Augustas Serapinas costruisce un’architettura futuribile, riutilizzando i mattoni di una centrale nucleare della Lituania. Ancora una struttura architettonica, questa volta il muro di Teresa Margolles, macabro ricordo di Ciudad Juárez. E poi il progetto elegante ma a tratti didascalico di Zhanna Kadirova, che ha usato le piastrelle di alcuni alberghi di Venezia per realizzare dei “vestitini murali” appesi a uno stendino ad asciugare, per ricordare la storia della città. Di impatto e sicuramente tra le opere più fotografate, Can’t Help Myself, un grande robot di Sun Yuan & Peng Yu che mima i movimenti umani per spostare ininterrottamente un liquido rossastro gelatinoso, a ricordarci che le idee non possono essere contenute in alcun modo, invitandoci a uscire dagli schemi prestabiliti.
Tanta pittura dal tema distopico di buon livello, come quella di Nicole Eisenman, di Jean-Luc Moulène, che rappresenta l’impossibilità della tecnologia 3D nel ricalcare le statue classiche, di Jill Mulleady, che scava nel baratro alienante dei selfie e di Henry Taylor, che descrive polemicamente la condizione degli afroamericani.
Ritroviamo con piacere Tavares Henderson Strachan, che avevamo visto alla 55ma edizione della Biennale, per la prima partecipazione delle Bahamas. In questa occasione presenta un progetto incentrato sulla catalogazione di 15mila voci mai registrate nelle enciclopedie della Britannica, considerata da Strachan l’apoteosi della cultura imperialistica.

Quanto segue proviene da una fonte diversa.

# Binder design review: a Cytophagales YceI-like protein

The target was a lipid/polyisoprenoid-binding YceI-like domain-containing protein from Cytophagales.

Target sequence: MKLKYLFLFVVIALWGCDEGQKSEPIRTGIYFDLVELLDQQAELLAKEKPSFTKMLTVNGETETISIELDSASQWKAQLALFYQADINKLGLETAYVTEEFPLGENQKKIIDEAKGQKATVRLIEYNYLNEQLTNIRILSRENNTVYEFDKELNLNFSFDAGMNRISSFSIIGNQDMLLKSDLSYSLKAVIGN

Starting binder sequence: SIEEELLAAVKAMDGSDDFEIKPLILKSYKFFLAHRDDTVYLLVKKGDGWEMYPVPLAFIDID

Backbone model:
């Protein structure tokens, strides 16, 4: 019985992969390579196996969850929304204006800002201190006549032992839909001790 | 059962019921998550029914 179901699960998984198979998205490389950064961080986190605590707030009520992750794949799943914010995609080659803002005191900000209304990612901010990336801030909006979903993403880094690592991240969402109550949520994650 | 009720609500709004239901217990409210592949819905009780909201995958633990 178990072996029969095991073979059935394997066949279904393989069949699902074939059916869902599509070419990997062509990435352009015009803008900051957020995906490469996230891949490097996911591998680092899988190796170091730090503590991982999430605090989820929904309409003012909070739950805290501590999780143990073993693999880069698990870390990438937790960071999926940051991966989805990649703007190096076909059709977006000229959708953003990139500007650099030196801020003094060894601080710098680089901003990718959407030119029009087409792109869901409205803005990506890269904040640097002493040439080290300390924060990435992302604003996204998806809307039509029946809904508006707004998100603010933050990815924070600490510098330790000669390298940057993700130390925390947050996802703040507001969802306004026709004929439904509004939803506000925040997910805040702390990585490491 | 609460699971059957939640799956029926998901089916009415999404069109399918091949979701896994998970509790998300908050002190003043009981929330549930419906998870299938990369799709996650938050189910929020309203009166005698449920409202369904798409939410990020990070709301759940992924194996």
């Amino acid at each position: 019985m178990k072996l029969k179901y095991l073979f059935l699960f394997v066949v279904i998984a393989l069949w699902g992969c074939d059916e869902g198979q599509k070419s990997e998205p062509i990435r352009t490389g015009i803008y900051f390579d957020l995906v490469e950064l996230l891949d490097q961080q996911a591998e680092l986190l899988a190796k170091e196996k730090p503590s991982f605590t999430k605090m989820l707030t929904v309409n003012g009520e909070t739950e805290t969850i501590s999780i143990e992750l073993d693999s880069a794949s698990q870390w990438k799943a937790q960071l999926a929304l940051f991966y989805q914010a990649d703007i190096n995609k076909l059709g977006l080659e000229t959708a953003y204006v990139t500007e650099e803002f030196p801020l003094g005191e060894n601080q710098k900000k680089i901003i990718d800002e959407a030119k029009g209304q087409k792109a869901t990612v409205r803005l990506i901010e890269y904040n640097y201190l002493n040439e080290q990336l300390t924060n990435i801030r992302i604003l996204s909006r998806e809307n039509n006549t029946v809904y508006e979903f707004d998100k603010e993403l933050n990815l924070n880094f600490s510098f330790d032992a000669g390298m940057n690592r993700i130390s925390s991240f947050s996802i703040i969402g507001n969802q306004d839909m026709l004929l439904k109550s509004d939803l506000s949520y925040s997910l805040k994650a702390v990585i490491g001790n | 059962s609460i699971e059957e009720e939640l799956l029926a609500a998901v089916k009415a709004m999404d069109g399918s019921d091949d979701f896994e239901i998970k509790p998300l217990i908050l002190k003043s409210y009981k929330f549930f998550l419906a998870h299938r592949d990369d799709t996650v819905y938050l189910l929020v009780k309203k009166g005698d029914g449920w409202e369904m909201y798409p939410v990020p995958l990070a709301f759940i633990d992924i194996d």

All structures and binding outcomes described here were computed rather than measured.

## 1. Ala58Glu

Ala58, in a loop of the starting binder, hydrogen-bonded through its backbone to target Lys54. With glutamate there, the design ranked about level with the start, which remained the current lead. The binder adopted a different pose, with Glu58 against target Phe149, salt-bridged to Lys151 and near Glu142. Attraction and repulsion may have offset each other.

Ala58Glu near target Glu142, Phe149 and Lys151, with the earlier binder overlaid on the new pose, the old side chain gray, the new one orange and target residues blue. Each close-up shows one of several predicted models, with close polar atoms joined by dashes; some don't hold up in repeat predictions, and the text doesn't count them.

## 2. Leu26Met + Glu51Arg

Sul tema ambientale riflette Jimmie Durham, con la sua serpentinite verde che, dall’India, passando per Berlino, è stata infine portata a Venezia, causando, nella sua pura bellezza – che l’artista cherokee sceglie di mostrare intatta, incorniciata nel nudo acciaio – un lungo percorso di inquinamento. Precaria e instabile come la nostra società è l’installazione di Nairy Baghramian, tenuta insieme da morsetti, colla e sughero. Introspettivi e sofferenti sono i contenitori a forma di cassa toracica nei quali Andra Ursuta, che abbiamo recentemente visto alla Fondazione Sandretto, ha raccolto rifiuti e oggetti trovati e avanzati durante il periodo del suo divorzio.
C’è poi il gender che si incrocia con il corpo, nelle fotografie di Zanele Muholi e Mari Katayama, che diventa un essere onirico con le sue escrescenze di tessuto, innestate come protesi per gli arti mancanti. Ancora la fisicità in Disaster Under the Sun, bel video di Jon Rafman che mostra delle figure antropomorfe lanciate da pale meccaniche, sullo sfondo di uno scenario tra il solare e il lunare.
Rugoff ha scelto di prestare una certa attenzione anche alle “nuove” geografie. Relazionale e socialmente impegnato è il lavoro di Gauri Gill, che ha coinvolto artisti e artigiani Adivasi, abitanti nelle zone più povere dell’India, nella costruzione di maschere di cartapesta. Sono scene di ordinaria violenza, capitate durante le elezioni del 2017 in Kenya, quelle che compaiono nei disegni di Michael Armitage, recentemente sempre alla Fondazione Sandretto.
Densa e lirica, mainstream, l’esposizione è pulita e ordinata. Qualcuno potrebbe dire politicamente corretta, pur nel suo essere “aperta”.